Starting at the line below holding "All structures and binding outcomes described" and stopping at the line holding "Trial 1 makes", print every line exactly, both ends included, and leave the rest out.

◆ **Records drawn from a dataset**:
★ ★ ★ ★
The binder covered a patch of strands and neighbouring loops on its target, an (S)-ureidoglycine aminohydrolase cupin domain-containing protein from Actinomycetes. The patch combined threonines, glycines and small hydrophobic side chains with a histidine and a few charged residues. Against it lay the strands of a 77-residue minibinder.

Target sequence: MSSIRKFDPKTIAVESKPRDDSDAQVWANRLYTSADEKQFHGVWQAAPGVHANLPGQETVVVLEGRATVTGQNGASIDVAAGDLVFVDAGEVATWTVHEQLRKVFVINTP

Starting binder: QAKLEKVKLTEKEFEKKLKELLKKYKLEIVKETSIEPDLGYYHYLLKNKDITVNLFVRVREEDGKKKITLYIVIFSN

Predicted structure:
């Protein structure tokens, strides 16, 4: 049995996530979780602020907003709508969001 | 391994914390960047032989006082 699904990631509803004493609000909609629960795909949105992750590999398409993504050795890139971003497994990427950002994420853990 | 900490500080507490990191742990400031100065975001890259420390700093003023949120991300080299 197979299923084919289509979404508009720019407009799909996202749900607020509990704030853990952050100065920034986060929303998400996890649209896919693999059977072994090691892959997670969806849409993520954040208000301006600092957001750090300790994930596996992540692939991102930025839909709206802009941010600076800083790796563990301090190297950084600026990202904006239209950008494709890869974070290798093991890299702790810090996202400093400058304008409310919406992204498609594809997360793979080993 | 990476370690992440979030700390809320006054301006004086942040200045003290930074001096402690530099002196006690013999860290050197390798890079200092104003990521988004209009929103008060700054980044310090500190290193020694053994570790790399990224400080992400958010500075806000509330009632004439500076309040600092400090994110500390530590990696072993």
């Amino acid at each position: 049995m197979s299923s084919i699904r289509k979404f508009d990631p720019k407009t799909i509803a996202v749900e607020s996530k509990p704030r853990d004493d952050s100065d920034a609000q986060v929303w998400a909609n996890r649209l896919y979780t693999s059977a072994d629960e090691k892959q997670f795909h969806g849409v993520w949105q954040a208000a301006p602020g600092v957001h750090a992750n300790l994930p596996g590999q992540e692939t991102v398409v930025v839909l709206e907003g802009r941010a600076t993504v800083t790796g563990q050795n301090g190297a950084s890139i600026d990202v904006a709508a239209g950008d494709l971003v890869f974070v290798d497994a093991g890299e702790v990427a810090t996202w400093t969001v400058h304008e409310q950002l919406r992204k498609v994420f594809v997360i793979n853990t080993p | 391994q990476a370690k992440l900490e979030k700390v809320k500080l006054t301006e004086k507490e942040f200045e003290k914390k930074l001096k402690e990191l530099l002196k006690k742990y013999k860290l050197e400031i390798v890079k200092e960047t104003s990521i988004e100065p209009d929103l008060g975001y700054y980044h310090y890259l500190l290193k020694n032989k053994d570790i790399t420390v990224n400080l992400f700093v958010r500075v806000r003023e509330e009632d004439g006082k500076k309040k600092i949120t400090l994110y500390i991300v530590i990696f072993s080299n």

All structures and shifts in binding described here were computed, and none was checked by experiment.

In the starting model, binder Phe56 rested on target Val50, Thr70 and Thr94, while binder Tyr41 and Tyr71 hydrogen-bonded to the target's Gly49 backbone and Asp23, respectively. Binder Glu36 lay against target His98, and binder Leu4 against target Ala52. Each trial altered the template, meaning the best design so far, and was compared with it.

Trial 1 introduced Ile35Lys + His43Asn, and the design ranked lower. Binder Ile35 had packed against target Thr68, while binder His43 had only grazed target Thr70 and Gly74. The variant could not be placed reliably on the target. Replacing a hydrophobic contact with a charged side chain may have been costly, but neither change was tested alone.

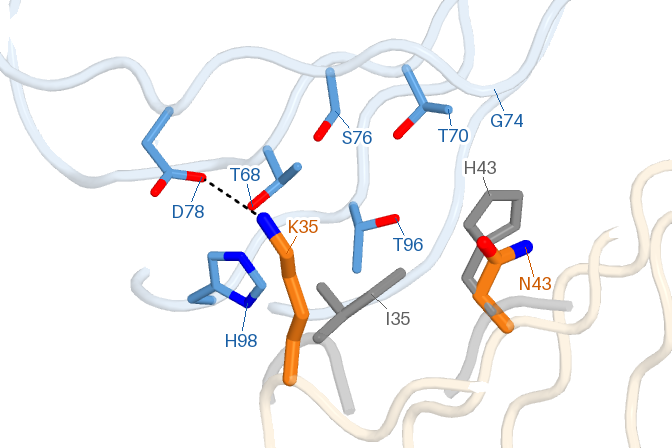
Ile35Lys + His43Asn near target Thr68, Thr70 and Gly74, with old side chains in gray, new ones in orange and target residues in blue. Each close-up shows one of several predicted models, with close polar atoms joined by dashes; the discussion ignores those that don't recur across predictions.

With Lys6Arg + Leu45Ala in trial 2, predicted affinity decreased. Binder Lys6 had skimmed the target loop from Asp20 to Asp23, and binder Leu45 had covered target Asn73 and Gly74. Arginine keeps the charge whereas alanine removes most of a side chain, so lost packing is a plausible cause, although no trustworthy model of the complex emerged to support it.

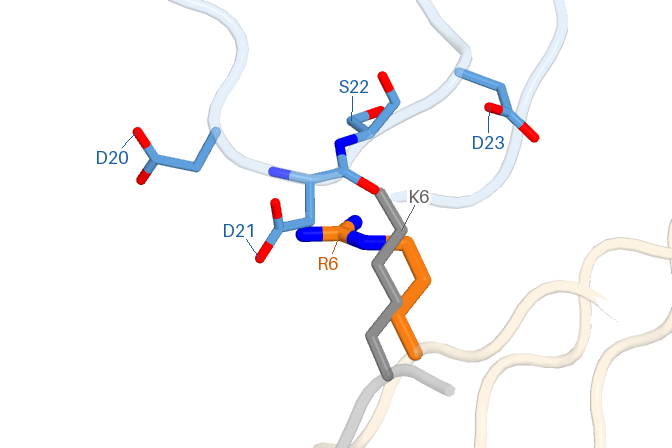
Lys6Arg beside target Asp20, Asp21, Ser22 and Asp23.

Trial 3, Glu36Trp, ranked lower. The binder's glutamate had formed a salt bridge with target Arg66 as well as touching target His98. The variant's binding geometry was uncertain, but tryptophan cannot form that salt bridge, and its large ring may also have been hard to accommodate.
★ ★ ★ ★
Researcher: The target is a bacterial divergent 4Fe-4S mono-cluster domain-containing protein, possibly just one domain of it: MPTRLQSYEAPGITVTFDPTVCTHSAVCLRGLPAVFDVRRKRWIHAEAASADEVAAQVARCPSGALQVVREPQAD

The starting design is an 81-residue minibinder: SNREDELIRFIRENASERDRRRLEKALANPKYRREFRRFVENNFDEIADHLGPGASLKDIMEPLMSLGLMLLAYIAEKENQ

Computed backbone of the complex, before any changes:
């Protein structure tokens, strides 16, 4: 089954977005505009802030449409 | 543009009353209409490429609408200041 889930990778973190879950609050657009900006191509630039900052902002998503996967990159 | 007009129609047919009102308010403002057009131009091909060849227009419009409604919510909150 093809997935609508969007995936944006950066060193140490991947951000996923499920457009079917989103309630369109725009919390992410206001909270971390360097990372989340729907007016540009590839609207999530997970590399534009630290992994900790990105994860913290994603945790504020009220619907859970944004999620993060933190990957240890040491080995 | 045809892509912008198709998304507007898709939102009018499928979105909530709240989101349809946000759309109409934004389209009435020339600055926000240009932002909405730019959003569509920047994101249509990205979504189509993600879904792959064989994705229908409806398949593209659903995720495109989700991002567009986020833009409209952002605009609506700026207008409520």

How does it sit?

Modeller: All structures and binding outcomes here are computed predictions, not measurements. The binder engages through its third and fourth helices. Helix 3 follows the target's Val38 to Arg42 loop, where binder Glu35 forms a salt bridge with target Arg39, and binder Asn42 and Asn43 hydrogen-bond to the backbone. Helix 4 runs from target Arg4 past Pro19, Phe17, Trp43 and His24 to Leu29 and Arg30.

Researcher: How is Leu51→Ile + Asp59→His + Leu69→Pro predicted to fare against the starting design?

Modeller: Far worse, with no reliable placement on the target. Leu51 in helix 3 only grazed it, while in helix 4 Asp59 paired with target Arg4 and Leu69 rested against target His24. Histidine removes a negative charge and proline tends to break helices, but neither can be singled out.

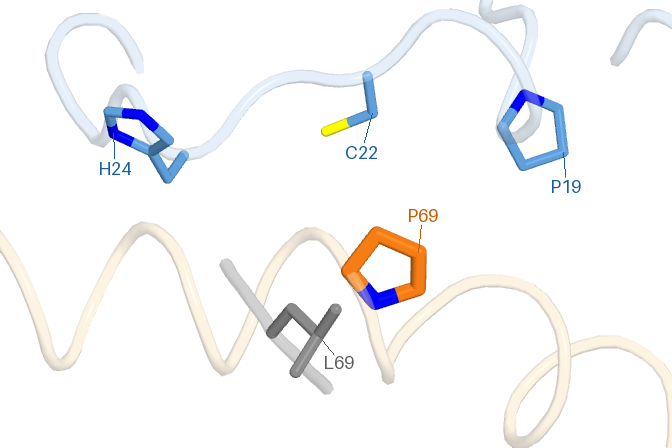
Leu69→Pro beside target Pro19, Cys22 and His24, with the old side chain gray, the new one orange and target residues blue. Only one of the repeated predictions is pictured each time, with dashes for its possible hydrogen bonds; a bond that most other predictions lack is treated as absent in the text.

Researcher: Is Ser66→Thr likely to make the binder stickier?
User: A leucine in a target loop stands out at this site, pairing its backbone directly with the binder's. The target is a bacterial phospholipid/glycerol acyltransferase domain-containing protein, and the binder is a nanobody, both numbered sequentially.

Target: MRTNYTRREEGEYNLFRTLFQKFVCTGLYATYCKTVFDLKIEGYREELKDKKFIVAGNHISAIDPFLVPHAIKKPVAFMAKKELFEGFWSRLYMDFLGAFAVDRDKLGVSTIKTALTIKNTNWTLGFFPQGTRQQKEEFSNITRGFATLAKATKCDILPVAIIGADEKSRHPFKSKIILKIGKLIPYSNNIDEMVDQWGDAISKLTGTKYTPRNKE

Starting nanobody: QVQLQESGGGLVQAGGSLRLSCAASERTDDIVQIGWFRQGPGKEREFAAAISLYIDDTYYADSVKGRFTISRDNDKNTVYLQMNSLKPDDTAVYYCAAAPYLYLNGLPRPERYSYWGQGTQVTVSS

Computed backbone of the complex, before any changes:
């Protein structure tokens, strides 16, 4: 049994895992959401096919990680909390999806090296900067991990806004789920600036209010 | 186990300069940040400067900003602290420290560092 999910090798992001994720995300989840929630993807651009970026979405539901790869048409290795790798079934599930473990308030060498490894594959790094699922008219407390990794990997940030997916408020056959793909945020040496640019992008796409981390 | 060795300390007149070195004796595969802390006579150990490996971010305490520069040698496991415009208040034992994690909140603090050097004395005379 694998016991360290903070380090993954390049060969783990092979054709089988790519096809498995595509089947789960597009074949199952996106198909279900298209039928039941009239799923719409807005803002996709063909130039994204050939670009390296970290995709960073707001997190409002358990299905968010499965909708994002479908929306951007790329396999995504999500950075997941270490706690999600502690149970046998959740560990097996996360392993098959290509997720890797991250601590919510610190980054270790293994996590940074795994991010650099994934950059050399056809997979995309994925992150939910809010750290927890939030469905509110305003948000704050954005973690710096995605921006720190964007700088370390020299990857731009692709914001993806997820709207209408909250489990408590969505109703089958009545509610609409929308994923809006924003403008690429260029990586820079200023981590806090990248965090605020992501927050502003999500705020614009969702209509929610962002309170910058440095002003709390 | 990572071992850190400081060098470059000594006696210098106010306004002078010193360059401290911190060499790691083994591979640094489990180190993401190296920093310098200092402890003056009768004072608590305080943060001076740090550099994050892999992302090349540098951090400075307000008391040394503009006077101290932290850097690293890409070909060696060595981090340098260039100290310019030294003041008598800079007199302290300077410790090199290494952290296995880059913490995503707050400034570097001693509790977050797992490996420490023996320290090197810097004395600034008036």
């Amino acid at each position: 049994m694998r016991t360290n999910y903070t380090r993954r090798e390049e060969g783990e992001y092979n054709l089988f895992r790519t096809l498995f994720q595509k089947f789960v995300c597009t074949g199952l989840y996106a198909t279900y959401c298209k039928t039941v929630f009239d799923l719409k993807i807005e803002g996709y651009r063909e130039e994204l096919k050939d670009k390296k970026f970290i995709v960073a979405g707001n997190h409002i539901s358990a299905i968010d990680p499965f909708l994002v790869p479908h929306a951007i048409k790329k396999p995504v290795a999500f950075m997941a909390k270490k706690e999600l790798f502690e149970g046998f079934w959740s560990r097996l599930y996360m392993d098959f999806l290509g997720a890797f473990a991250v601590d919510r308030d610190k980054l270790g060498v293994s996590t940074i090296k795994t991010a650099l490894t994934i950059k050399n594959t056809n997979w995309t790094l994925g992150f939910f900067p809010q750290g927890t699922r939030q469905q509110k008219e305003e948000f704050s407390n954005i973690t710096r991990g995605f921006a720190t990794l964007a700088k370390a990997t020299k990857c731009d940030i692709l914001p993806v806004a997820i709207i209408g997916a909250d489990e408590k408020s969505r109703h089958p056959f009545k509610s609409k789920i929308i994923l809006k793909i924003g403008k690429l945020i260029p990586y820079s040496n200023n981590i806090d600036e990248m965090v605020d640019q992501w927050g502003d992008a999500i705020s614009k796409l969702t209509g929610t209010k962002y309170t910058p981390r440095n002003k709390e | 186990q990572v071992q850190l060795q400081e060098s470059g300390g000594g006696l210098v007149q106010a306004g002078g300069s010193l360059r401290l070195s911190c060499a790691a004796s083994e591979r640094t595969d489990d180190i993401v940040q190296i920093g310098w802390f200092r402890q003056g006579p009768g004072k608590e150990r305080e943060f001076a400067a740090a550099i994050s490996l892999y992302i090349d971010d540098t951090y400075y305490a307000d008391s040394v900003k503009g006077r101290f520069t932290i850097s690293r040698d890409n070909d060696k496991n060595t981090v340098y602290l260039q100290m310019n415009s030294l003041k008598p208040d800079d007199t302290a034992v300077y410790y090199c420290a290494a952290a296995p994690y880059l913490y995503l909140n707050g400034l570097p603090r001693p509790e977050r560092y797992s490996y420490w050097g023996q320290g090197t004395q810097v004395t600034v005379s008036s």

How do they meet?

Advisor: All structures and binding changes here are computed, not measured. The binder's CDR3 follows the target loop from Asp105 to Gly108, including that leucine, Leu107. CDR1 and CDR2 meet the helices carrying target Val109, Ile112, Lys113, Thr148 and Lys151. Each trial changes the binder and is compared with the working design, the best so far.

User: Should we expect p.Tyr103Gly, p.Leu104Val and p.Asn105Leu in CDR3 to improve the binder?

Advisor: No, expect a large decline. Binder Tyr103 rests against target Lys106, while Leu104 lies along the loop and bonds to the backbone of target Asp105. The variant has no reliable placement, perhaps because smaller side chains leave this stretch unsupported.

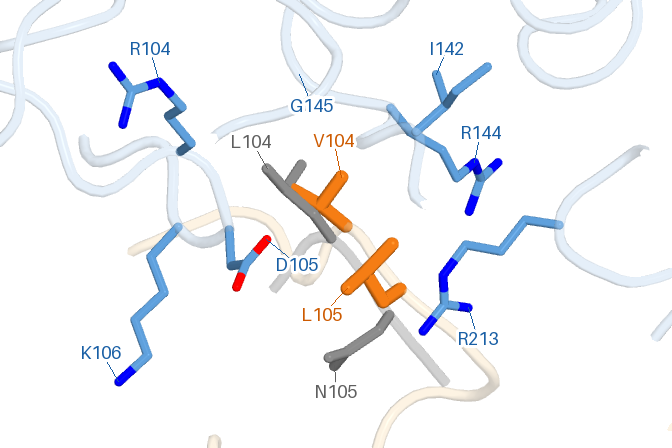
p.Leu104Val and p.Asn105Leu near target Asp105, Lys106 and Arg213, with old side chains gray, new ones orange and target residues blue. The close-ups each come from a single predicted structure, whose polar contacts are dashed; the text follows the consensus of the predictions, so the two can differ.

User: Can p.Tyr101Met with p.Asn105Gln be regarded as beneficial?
★ ★ ★ ★
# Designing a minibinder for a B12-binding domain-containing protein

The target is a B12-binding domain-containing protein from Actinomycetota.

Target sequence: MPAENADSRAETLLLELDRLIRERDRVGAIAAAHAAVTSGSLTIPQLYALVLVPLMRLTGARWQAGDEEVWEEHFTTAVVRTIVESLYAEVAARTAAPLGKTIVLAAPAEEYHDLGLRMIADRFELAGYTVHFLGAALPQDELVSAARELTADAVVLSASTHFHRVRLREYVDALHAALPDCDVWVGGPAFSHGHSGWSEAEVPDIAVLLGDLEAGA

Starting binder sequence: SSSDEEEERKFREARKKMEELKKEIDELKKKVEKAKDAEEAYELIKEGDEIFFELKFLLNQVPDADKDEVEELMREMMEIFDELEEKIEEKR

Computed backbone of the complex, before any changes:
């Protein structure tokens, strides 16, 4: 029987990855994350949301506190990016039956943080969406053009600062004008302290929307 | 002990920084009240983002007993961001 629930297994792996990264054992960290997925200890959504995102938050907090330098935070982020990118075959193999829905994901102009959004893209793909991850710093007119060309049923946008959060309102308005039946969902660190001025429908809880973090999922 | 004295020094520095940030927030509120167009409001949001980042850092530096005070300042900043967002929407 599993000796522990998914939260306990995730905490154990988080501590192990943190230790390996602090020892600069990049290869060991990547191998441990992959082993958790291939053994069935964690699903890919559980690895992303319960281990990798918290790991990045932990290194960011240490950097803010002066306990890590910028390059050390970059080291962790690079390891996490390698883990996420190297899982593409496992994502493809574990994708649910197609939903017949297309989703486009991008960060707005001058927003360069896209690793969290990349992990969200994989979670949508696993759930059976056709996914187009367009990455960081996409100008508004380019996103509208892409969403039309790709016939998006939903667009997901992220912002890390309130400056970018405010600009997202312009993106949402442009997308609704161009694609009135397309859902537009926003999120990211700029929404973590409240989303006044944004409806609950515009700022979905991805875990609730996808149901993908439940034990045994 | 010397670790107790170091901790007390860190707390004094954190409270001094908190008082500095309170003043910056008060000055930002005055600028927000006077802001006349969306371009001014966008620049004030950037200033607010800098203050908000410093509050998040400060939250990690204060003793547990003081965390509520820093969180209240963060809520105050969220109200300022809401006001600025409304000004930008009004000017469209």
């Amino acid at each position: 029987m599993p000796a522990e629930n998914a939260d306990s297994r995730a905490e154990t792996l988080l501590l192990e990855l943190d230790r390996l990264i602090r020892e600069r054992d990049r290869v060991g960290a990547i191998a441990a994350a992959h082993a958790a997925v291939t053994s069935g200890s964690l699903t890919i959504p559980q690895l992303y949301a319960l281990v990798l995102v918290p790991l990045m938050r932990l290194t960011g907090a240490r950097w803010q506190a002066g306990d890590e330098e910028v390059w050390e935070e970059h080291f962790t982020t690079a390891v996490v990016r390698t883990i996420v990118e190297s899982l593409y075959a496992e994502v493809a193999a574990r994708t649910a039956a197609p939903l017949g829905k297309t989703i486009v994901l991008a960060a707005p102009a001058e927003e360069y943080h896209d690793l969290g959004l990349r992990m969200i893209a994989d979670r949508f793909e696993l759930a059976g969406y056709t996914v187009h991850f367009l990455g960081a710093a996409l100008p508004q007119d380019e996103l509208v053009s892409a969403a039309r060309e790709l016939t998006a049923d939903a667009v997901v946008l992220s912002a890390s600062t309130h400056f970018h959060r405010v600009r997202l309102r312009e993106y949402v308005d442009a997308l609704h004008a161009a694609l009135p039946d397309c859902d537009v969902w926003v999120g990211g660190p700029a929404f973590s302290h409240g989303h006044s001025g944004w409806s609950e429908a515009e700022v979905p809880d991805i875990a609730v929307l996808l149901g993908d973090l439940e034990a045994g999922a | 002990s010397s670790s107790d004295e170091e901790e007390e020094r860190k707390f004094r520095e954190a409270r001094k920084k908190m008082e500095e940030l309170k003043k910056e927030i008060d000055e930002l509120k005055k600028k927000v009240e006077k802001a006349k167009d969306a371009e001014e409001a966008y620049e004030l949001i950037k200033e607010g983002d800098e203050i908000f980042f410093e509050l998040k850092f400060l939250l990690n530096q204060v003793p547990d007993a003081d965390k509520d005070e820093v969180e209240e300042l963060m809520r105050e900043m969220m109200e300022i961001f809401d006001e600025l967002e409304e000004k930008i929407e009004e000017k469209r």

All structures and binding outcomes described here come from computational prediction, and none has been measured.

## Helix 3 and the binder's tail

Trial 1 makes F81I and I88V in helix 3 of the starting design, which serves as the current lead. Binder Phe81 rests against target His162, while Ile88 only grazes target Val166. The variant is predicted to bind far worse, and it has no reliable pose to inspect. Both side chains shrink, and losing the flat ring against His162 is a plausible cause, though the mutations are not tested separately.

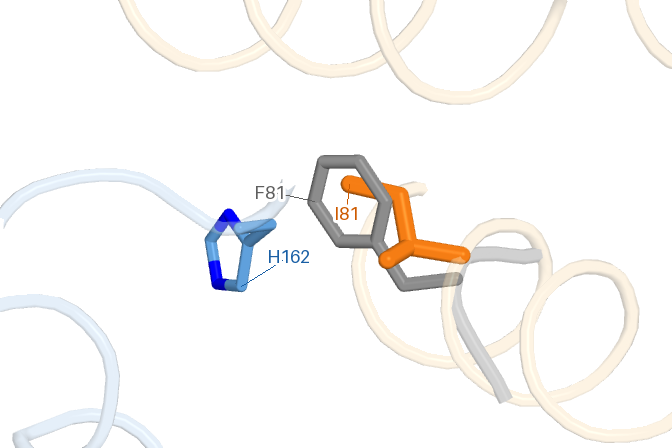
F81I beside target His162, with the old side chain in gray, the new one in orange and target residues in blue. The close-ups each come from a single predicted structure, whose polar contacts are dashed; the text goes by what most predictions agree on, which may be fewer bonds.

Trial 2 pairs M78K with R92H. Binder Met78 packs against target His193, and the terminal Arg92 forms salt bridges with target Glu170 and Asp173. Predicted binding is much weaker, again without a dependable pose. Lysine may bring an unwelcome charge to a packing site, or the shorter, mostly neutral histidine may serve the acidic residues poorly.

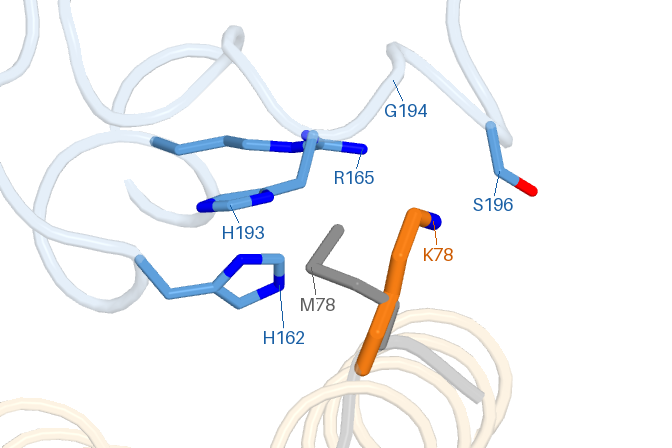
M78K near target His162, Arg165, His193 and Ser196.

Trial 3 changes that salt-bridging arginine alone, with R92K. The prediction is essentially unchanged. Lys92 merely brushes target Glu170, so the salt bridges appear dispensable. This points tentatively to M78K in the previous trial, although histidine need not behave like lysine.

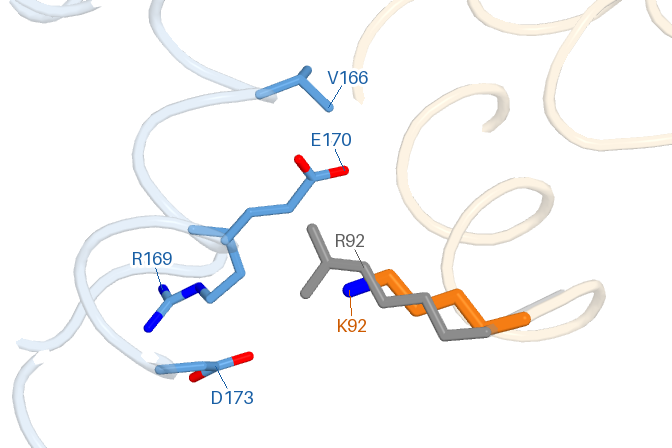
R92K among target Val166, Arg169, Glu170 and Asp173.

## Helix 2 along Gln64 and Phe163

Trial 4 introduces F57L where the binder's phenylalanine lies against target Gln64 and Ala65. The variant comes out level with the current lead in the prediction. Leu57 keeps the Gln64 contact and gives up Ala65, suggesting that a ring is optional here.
★ ★ ★ ★
◆ **COMPLETED TASK**:
All structures and binding outcomes described here come from computational prediction, and none has been measured.

## Helix 3 and the binder's tail

Trial 1 makes F81I and I88V in helix 3 of the starting design, which serves as the current lead. Binder Phe81 rests against target His162, while Ile88 only grazes target Val166. The variant is predicted to bind far worse, and it has no reliable pose to inspect. Both side chains shrink, and losing the flat ring against His162 is a plausible cause, though the mutations are not tested separately.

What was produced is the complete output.